Pneumococcal DNA predicts course of infection

In addition to revealing information about a patient’s condition, pneumococcal DNA also appears to provide information about the course of an infection. In the next issue of Clinical Infectious Diseases, Radboudumc researchers describe several pneumococcal genes predicting whether a patient runs the risk of developing meningitis or dying from the disease. Use of such genetic tests can improve infection diagnostics.

Pneumococcus (Streptococcus pneumoniae) is an important cause of pneumonia, sepsis and meningitis. This bacterium commonly resides in the nasal cavity. Normally, this is not a problem but it can make weak patients very ill, quite often with a fatal outcome. Patient characteristics such as age, compromised immune system and comorbidity partly explain why some patients develop pneumonia and others meningitis. It was not known whether properties of the pneumococcus itself also determine how invasive pneumococcal disease manifests itself.

Pneumococci show huge genetic variability. This variation is often denoted using antibodies (sera) which recognize specific sugar capsules on the pneumococcal surface. More than ninety of such sugar capsules (serotypes) are known. Although there is a relationship between these serotypes and the course of the disease, the variation in pneumococci is not restricted to these differences in sugar capsules.

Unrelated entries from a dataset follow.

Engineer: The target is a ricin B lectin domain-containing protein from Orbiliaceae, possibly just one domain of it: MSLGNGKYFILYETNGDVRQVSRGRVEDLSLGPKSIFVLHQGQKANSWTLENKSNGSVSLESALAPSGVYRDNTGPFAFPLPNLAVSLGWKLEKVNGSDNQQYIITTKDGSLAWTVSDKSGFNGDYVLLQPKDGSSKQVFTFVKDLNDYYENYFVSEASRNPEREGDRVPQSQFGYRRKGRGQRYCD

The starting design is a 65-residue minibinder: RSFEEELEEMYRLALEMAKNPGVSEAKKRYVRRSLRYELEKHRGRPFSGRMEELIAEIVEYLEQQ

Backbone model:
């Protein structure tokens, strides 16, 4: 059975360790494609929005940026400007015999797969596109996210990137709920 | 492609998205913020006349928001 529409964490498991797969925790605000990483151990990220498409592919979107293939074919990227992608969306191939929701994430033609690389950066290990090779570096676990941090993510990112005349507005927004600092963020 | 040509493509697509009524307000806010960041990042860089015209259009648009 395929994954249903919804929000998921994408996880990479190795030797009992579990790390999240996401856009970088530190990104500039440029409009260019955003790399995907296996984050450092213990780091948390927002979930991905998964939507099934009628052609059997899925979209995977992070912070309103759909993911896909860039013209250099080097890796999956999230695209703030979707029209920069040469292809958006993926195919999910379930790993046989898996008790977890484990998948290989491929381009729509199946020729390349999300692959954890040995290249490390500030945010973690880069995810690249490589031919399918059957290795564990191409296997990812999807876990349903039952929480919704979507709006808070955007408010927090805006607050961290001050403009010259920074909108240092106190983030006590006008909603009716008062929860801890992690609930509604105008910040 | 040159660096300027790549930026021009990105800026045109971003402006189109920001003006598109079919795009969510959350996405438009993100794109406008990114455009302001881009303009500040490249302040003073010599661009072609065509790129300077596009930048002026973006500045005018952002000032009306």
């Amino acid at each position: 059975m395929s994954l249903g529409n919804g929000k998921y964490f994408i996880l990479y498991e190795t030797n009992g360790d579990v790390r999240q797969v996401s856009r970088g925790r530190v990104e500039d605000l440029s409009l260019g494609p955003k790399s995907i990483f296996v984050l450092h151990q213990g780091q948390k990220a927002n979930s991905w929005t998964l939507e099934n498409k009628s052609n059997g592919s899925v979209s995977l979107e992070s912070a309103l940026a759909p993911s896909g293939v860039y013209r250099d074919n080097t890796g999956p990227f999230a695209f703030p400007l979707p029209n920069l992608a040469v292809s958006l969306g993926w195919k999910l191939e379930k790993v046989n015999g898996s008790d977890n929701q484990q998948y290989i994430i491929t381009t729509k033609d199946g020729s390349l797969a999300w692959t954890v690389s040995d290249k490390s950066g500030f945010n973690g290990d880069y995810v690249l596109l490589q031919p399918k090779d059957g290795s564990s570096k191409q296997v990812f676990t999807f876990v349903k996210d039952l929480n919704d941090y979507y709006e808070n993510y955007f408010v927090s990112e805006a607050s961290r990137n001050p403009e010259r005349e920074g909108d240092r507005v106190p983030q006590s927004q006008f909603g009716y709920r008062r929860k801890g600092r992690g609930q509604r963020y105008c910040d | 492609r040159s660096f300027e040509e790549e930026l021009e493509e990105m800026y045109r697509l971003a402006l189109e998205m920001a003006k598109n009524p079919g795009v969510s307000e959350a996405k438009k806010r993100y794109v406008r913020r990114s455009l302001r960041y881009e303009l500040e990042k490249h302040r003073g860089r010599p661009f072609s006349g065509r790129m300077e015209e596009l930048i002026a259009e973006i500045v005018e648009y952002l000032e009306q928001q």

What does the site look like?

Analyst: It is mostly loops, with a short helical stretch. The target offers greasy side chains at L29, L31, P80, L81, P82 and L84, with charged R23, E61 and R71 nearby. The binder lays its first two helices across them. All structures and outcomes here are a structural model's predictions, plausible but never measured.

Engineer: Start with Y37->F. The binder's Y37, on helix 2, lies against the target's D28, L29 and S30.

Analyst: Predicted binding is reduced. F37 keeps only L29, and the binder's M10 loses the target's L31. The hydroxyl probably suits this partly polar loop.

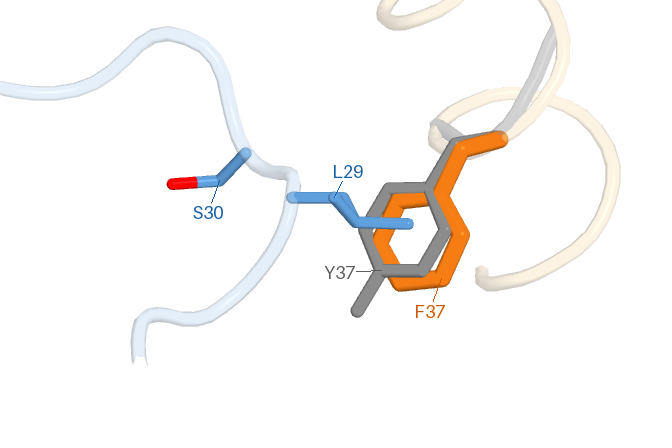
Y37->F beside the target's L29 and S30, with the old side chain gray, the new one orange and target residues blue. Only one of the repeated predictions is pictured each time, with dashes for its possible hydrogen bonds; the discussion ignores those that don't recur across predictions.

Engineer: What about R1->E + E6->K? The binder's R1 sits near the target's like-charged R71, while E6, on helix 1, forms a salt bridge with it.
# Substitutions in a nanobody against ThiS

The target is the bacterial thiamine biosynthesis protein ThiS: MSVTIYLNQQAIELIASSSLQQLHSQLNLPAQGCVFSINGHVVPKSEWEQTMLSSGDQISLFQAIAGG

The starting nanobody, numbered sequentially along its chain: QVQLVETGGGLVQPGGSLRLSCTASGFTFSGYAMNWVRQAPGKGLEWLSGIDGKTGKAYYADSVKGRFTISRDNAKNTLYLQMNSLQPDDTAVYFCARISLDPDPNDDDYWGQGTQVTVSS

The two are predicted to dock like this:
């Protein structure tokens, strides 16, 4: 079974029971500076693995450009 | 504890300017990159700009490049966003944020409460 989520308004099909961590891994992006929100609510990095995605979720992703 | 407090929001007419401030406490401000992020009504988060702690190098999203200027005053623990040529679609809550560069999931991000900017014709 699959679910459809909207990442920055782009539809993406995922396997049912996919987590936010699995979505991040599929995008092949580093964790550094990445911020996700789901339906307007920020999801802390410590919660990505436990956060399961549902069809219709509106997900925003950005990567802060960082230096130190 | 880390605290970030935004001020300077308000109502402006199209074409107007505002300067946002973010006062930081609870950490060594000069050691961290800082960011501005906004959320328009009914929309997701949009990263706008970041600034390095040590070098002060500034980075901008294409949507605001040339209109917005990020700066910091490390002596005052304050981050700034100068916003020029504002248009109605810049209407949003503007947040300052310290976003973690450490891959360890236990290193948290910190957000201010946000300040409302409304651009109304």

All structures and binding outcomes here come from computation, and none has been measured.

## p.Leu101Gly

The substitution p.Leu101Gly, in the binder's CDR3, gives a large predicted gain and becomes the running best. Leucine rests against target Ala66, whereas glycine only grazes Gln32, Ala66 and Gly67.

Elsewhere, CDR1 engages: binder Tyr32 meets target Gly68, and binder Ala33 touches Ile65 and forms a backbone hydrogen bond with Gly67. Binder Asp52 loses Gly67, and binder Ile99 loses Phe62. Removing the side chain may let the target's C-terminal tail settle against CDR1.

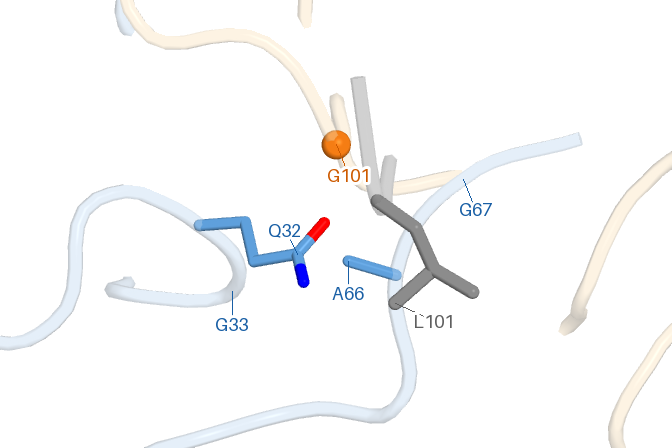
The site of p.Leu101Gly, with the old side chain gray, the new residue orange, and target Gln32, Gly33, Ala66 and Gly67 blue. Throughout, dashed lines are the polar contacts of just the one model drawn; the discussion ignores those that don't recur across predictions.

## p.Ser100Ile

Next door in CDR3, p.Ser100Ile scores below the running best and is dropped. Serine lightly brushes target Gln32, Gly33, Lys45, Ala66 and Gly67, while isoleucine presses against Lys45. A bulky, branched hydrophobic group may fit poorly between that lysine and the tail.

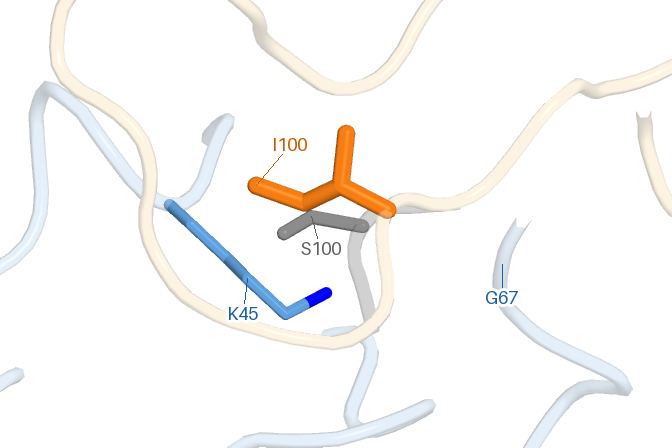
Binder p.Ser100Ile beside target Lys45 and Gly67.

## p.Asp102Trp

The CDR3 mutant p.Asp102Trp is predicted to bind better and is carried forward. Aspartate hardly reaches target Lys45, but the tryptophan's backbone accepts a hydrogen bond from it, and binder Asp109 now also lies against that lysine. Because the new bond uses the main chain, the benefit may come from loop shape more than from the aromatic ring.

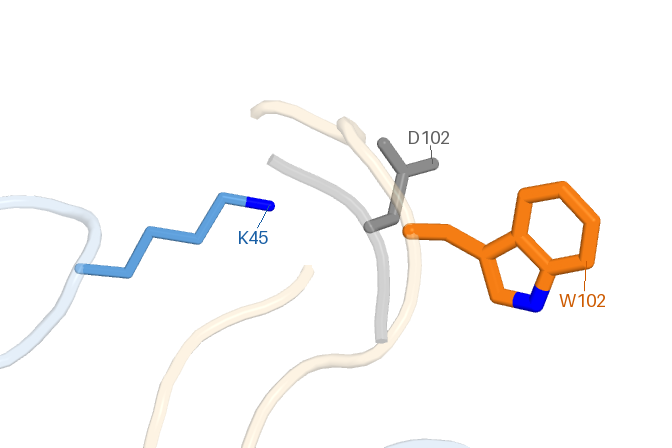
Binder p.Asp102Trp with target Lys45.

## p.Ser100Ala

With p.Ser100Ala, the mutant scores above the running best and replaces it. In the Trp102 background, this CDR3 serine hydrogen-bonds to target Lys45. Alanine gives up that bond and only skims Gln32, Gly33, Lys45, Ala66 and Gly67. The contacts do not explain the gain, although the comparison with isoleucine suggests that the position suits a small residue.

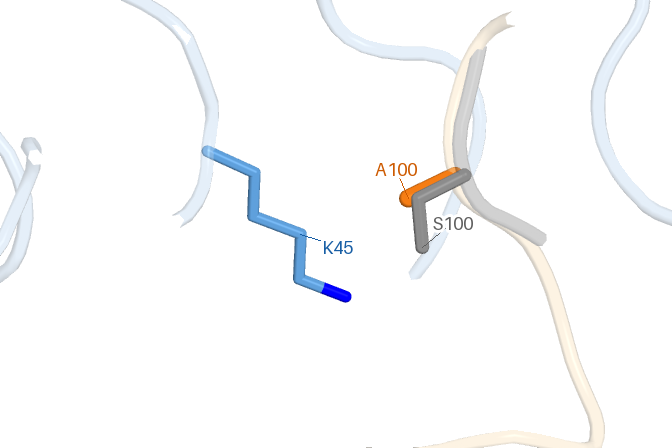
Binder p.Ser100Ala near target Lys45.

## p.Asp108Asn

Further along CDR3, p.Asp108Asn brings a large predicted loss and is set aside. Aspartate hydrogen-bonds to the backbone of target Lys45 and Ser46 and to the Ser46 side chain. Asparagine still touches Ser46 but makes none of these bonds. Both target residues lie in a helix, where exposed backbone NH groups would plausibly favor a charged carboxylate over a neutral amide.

Therefore, researchers at the Radboudumc in collaboration with the RIVM, CWZ, Maasziekenhuis Pantein, Imperial College London and the Sanger Institute in Cambridge have determined the entire DNA sequence of pneumococci isolated from the blood of 350 patients. They could subsequently relate the genetic variation they found to more than twenty disease manifestations.

Blood-brain barrier

The researchers found several bacterial genes which appeared to be linked to the course of the infection. The presence of the slaA gene, for example, appeared to predict meningitis. This gene codes for the phospholipase A2 protein. Earlier research suggests that this protein is involved in inflammation and may also affect the blood-brain barrier. Bacteria carrying this gene could therefore be able to penetrate the brain. Another set of four genes predicted whether a patient would die within 30 days, particularly among those who were not expected to die at first sight. Marien de Jonge, head of the section Pediatric Infectious Diseases at the Radboudumc: “Earlier we found that one of these genes codes for a protein that activates blood platelets, which could lead to excessive blood clotting and an increased risk of death.” The genes identified were also found in a second group of 500 patients.